▶ _Assignment_: Set down again each entry exactly as it reads, pictures excluded.

▶ _Data extracted from a collection_:
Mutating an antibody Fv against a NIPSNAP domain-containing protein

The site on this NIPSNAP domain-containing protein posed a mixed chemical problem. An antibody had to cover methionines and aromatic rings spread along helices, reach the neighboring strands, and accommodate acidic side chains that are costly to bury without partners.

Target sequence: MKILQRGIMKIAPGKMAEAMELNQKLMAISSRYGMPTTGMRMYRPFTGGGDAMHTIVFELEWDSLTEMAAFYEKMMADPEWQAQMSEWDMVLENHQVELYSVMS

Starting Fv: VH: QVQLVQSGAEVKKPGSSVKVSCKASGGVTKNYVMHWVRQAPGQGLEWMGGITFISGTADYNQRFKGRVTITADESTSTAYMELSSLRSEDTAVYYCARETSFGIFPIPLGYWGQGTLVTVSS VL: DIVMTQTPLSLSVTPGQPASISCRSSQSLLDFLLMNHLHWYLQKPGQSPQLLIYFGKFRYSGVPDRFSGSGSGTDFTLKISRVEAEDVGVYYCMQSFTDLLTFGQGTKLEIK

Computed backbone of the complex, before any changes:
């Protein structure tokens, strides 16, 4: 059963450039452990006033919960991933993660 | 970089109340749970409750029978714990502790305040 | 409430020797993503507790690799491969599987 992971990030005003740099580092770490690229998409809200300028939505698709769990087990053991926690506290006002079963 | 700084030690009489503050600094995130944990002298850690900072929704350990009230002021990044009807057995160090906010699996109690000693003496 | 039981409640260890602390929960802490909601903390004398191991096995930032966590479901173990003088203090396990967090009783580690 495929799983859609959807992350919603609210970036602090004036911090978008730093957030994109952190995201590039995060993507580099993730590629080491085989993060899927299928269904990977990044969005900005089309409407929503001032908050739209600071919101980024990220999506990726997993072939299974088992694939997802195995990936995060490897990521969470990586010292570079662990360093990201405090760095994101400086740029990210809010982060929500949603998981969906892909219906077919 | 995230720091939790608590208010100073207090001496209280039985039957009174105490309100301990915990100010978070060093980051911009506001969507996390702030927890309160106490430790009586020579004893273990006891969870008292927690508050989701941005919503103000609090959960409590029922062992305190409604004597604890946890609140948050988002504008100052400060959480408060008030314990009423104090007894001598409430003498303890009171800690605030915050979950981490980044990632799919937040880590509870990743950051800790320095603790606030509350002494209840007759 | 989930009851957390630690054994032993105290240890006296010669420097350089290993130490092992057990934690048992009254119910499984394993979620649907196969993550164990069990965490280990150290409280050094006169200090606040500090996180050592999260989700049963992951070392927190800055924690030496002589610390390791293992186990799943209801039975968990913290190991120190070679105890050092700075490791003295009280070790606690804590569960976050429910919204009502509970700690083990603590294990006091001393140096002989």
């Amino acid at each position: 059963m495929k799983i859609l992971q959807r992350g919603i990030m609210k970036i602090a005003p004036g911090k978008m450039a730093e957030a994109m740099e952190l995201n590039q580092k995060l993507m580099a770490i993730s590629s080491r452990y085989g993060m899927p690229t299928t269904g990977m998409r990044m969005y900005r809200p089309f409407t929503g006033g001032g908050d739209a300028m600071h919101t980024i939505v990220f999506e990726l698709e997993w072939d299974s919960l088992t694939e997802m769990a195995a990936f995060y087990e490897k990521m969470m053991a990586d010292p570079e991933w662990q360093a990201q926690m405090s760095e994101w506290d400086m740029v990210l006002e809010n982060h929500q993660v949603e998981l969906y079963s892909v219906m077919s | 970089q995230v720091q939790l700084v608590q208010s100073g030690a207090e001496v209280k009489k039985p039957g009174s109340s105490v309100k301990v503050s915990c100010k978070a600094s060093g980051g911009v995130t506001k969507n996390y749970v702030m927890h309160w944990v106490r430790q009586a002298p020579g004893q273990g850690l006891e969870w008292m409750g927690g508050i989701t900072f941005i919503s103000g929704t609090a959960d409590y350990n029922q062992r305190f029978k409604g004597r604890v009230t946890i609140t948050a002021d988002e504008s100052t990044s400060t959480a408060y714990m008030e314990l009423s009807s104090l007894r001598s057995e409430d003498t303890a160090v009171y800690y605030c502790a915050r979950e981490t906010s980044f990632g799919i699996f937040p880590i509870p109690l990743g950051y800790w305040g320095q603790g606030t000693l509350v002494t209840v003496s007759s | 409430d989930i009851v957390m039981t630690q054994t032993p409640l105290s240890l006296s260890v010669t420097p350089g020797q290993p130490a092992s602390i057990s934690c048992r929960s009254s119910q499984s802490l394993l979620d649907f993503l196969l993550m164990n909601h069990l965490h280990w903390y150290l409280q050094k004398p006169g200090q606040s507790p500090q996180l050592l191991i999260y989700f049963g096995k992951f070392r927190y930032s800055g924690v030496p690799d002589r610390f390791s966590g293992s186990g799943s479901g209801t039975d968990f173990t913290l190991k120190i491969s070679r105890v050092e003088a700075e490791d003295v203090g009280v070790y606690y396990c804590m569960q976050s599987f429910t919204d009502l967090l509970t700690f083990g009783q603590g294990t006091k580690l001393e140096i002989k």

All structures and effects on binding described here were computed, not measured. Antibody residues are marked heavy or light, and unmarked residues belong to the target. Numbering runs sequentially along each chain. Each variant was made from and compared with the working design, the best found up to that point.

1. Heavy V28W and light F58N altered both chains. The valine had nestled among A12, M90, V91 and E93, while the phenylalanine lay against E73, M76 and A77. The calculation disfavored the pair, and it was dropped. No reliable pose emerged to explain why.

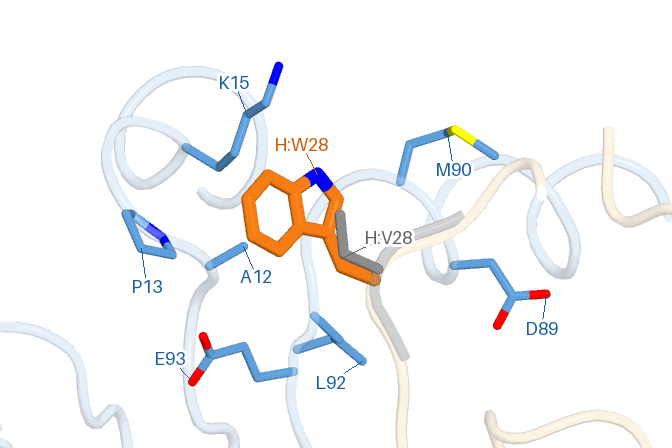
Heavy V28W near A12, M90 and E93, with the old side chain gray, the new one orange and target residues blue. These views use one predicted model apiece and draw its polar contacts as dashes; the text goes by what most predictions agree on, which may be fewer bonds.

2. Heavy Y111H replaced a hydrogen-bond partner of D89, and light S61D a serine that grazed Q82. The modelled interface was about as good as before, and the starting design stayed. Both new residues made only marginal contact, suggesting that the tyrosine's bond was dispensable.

▶ _Response area_:
Mutating an antibody Fv against a NIPSNAP domain-containing protein

The site on this NIPSNAP domain-containing protein posed a mixed chemical problem. An antibody had to cover methionines and aromatic rings spread along helices, reach the neighboring strands, and accommodate acidic side chains that are costly to bury without partners.

Target sequence: MKILQRGIMKIAPGKMAEAMELNQKLMAISSRYGMPTTGMRMYRPFTGGGDAMHTIVFELEWDSLTEMAAFYEKMMADPEWQAQMSEWDMVLENHQVELYSVMS

Starting Fv: VH: QVQLVQSGAEVKKPGSSVKVSCKASGGVTKNYVMHWVRQAPGQGLEWMGGITFISGTADYNQRFKGRVTITADESTSTAYMELSSLRSEDTAVYYCARETSFGIFPIPLGYWGQGTLVTVSS VL: DIVMTQTPLSLSVTPGQPASISCRSSQSLLDFLLMNHLHWYLQKPGQSPQLLIYFGKFRYSGVPDRFSGSGSGTDFTLKISRVEAEDVGVYYCMQSFTDLLTFGQGTKLEIK

Computed backbone of the complex, before any changes:
């Protein structure tokens, strides 16, 4: 059963450039452990006033919960991933993660 | 970089109340749970409750029978714990502790305040 | 409430020797993503507790690799491969599987 992971990030005003740099580092770490690229998409809200300028939505698709769990087990053991926690506290006002079963 | 700084030690009489503050600094995130944990002298850690900072929704350990009230002021990044009807057995160090906010699996109690000693003496 | 039981409640260890602390929960802490909601903390004398191991096995930032966590479901173990003088203090396990967090009783580690 495929799983859609959807992350919603609210970036602090004036911090978008730093957030994109952190995201590039995060993507580099993730590629080491085989993060899927299928269904990977990044969005900005089309409407929503001032908050739209600071919101980024990220999506990726997993072939299974088992694939997802195995990936995060490897990521969470990586010292570079662990360093990201405090760095994101400086740029990210809010982060929500949603998981969906892909219906077919 | 995230720091939790608590208010100073207090001496209280039985039957009174105490309100301990915990100010978070060093980051911009506001969507996390702030927890309160106490430790009586020579004893273990006891969870008292927690508050989701941005919503103000609090959960409590029922062992305190409604004597604890946890609140948050988002504008100052400060959480408060008030314990009423104090007894001598409430003498303890009171800690605030915050979950981490980044990632799919937040880590509870990743950051800790320095603790606030509350002494209840007759 | 989930009851957390630690054994032993105290240890006296010669420097350089290993130490092992057990934690048992009254119910499984394993979620649907196969993550164990069990965490280990150290409280050094006169200090606040500090996180050592999260989700049963992951070392927190800055924690030496002589610390390791293992186990799943209801039975968990913290190991120190070679105890050092700075490791003295009280070790606690804590569960976050429910919204009502509970700690083990603590294990006091001393140096002989």
């Amino acid at each position: 059963m495929k799983i859609l992971q959807r992350g919603i990030m609210k970036i602090a005003p004036g911090k978008m450039a730093e957030a994109m740099e952190l995201n590039q580092k995060l993507m580099a770490i993730s590629s080491r452990y085989g993060m899927p690229t299928t269904g990977m998409r990044m969005y900005r809200p089309f409407t929503g006033g001032g908050d739209a300028m600071h919101t980024i939505v990220f999506e990726l698709e997993w072939d299974s919960l088992t694939e997802m769990a195995a990936f995060y087990e490897k990521m969470m053991a990586d010292p570079e991933w662990q360093a990201q926690m405090s760095e994101w506290d400086m740029v990210l006002e809010n982060h929500q993660v949603e998981l969906y079963s892909v219906m077919s | 970089q995230v720091q939790l700084v608590q208010s100073g030690a207090e001496v209280k009489k039985p039957g009174s109340s105490v309100k301990v503050s915990c100010k978070a600094s060093g980051g911009v995130t506001k969507n996390y749970v702030m927890h309160w944990v106490r430790q009586a002298p020579g004893q273990g850690l006891e969870w008292m409750g927690g508050i989701t900072f941005i919503s103000g929704t609090a959960d409590y350990n029922q062992r305190f029978k409604g004597r604890v009230t946890i609140t948050a002021d988002e504008s100052t990044s400060t959480a408060y714990m008030e314990l009423s009807s104090l007894r001598s057995e409430d003498t303890a160090v009171y800690y605030c502790a915050r979950e981490t906010s980044f990632g799919i699996f937040p880590i509870p109690l990743g950051y800790w305040g320095q603790g606030t000693l509350v002494t209840v003496s007759s | 409430d989930i009851v957390m039981t630690q054994t032993p409640l105290s240890l006296s260890v010669t420097p350089g020797q290993p130490a092992s602390i057990s934690c048992r929960s009254s119910q499984s802490l394993l979620d649907f993503l196969l993550m164990n909601h069990l965490h280990w903390y150290l409280q050094k004398p006169g200090q606040s507790p500090q996180l050592l191991i999260y989700f049963g096995k992951f070392r927190y930032s800055g924690v030496p690799d002589r610390f390791s966590g293992s186990g799943s479901g209801t039975d968990f173990t913290l190991k120190i491969s070679r105890v050092e003088a700075e490791d003295v203090g009280v070790y606690y396990c804590m569960q976050s599987f429910t919204d009502l967090l509970t700690f083990g009783q603590g294990t006091k580690l001393e140096i002989k």

All structures and effects on binding described here were computed, not measured. Antibody residues are marked heavy or light, and unmarked residues belong to the target. Numbering runs sequentially along each chain. Each variant was made from and compared with the working design, the best found up to that point.

1. Heavy V28W and light F58N altered both chains. The valine had nestled among A12, M90, V91 and E93, while the phenylalanine lay against E73, M76 and A77. The calculation disfavored the pair, and it was dropped. No reliable pose emerged to explain why.

Heavy V28W near A12, M90 and E93, with the old side chain gray, the new one orange and target residues blue. These views use one predicted model apiece and draw its polar contacts as dashes; the text goes by what most predictions agree on, which may be fewer bonds.

2. Heavy Y111H replaced a hydrogen-bond partner of D89, and light S61D a serine that grazed Q82. The modelled interface was about as good as before, and the starting design stayed. Both new residues made only marginal contact, suggesting that the tyrosine's bond was dispensable.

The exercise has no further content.